Она опустила ресницы. Порой любовь это не только счастье, но и тревога, страх, приставленный к горлу меч.
— Иногда мне кажется, что я никогда не стану своей среди людей твоего племени.
— Ты моя, Эмалаи, и этого достаточно.
Потом он ушел, и Эмили знала, что он вернется нескоро. Как бы сильно она не тревожилась, ей было сложно представить, что в цветущей долине могут раздаться выстрелы. Похоже, так казалось не только ей, ибо среди туземцев не замечалось не то что паники, а даже малейших признаков страха. Женщины занимались привычной работой, ни на секунду не умолкая, но они обсуждали не пришествие французов, а повседневные дела. Мужчины стояли в карауле, готовили оружие, осматривали укрепления или, собравшись группами, беседовали, и, кажется, тоже на мирные темы.
«Они живут без книг, без часов, без компаса, — думала Эмили, — они не знают многого, что знаем мы, но они владеют тем, что нам не дано: искусством быть счастливыми каждый миг и никогда не бояться будущего».
— Я хочу говорить с вождем! — крикнул Морис Тайль, приблизившись к холму, на котором стояла крепость.
Прошло немного времени, и на террасе появился Атеа в головном уборе арики и с жезлом в руках.

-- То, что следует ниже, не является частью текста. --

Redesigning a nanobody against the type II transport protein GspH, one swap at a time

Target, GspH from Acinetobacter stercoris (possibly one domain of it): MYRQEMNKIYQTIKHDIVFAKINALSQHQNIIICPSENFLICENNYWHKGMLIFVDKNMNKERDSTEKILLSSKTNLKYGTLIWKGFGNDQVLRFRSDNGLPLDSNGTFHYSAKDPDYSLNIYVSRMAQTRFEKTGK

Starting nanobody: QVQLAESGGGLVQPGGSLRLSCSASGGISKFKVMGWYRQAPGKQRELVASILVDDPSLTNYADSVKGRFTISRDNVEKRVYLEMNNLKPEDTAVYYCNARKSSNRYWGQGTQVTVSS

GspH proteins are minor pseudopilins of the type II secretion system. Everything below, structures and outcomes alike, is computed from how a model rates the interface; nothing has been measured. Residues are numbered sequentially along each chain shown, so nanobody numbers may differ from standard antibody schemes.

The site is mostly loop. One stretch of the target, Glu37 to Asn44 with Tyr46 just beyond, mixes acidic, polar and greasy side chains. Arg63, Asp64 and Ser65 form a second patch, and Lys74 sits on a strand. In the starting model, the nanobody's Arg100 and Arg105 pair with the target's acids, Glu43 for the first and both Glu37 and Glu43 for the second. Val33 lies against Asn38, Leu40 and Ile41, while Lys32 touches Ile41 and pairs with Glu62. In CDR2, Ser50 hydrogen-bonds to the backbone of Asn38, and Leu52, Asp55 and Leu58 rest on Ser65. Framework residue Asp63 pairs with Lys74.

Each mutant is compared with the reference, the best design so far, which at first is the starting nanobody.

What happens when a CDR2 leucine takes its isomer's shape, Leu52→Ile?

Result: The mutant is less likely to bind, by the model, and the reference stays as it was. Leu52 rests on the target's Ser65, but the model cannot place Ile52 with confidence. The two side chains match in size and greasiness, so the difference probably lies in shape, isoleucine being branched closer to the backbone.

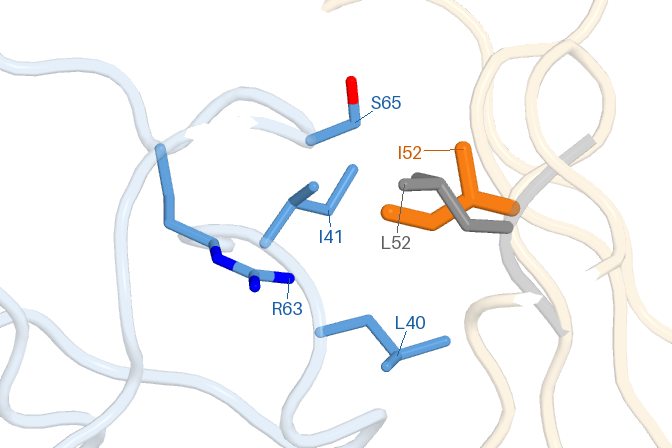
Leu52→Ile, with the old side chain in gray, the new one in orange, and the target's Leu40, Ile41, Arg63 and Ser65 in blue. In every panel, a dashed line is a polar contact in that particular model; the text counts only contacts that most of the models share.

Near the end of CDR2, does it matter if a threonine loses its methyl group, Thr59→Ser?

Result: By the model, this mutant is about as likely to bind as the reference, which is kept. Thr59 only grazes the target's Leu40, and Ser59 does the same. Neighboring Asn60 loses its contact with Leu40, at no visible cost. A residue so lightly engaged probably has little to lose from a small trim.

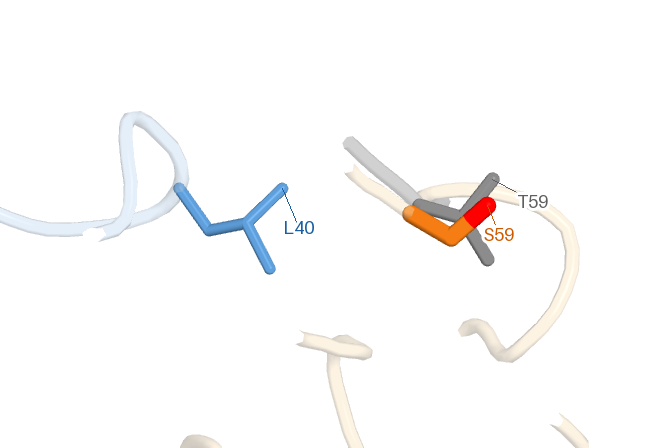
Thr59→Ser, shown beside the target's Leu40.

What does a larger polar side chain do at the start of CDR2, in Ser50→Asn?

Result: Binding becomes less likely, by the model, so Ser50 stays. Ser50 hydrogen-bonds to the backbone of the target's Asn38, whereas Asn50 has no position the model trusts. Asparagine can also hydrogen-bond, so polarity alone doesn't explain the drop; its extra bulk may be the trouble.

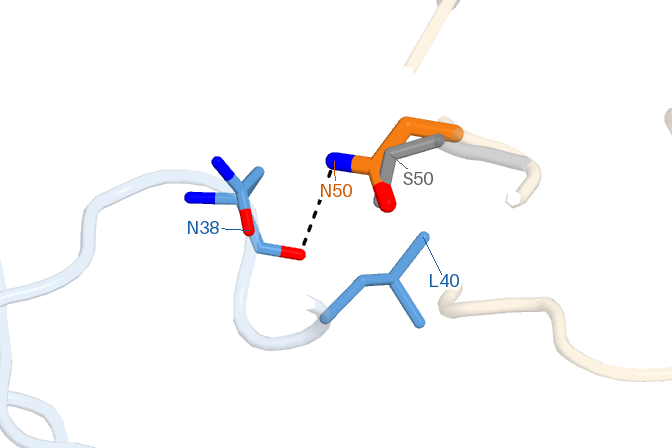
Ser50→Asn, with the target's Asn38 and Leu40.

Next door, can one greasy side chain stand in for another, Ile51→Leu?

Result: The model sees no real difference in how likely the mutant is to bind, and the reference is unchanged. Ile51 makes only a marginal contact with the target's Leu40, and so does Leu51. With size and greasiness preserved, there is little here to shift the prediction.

Оружия при нем не было.
— Я тебя слушаю. Зачем ты сюда пришел?
— Я явился с посланием губернатора Брюа, — ответил капитан, помахав бумагой. — Если ты подпишешь соглашение, тебя и твоих людей оставят в покое. Губернатор решит, что будет на Хива-Оа: морской порт, сторожевой пост или что-то еще. Здесь разместится гарнизон.
— Я не могу позволить белым хозяйничать на моем острове. Я не намерен пускать их в свои владения.
— Мы уже пришли.
— Я заставлю вас уйти.
— Хива-Оа — одно из французских поселений в Океании.
— Это мой остров.
— Упрямый дикарь! — пробормотал помощник Тайля.
— Стреляй! — негромко произнес Морис, обращаясь к стоявшему рядом солдату.
Раздался выстрел, но Атеа успел скрыться. Рене, стоявший в тени деревьев, вздрогнул. В глазах Моаны появился лихорадочный блеск.
— Он потомственный властитель своих земель, он сроду никому не подчинялся, — негромко произнес Рене.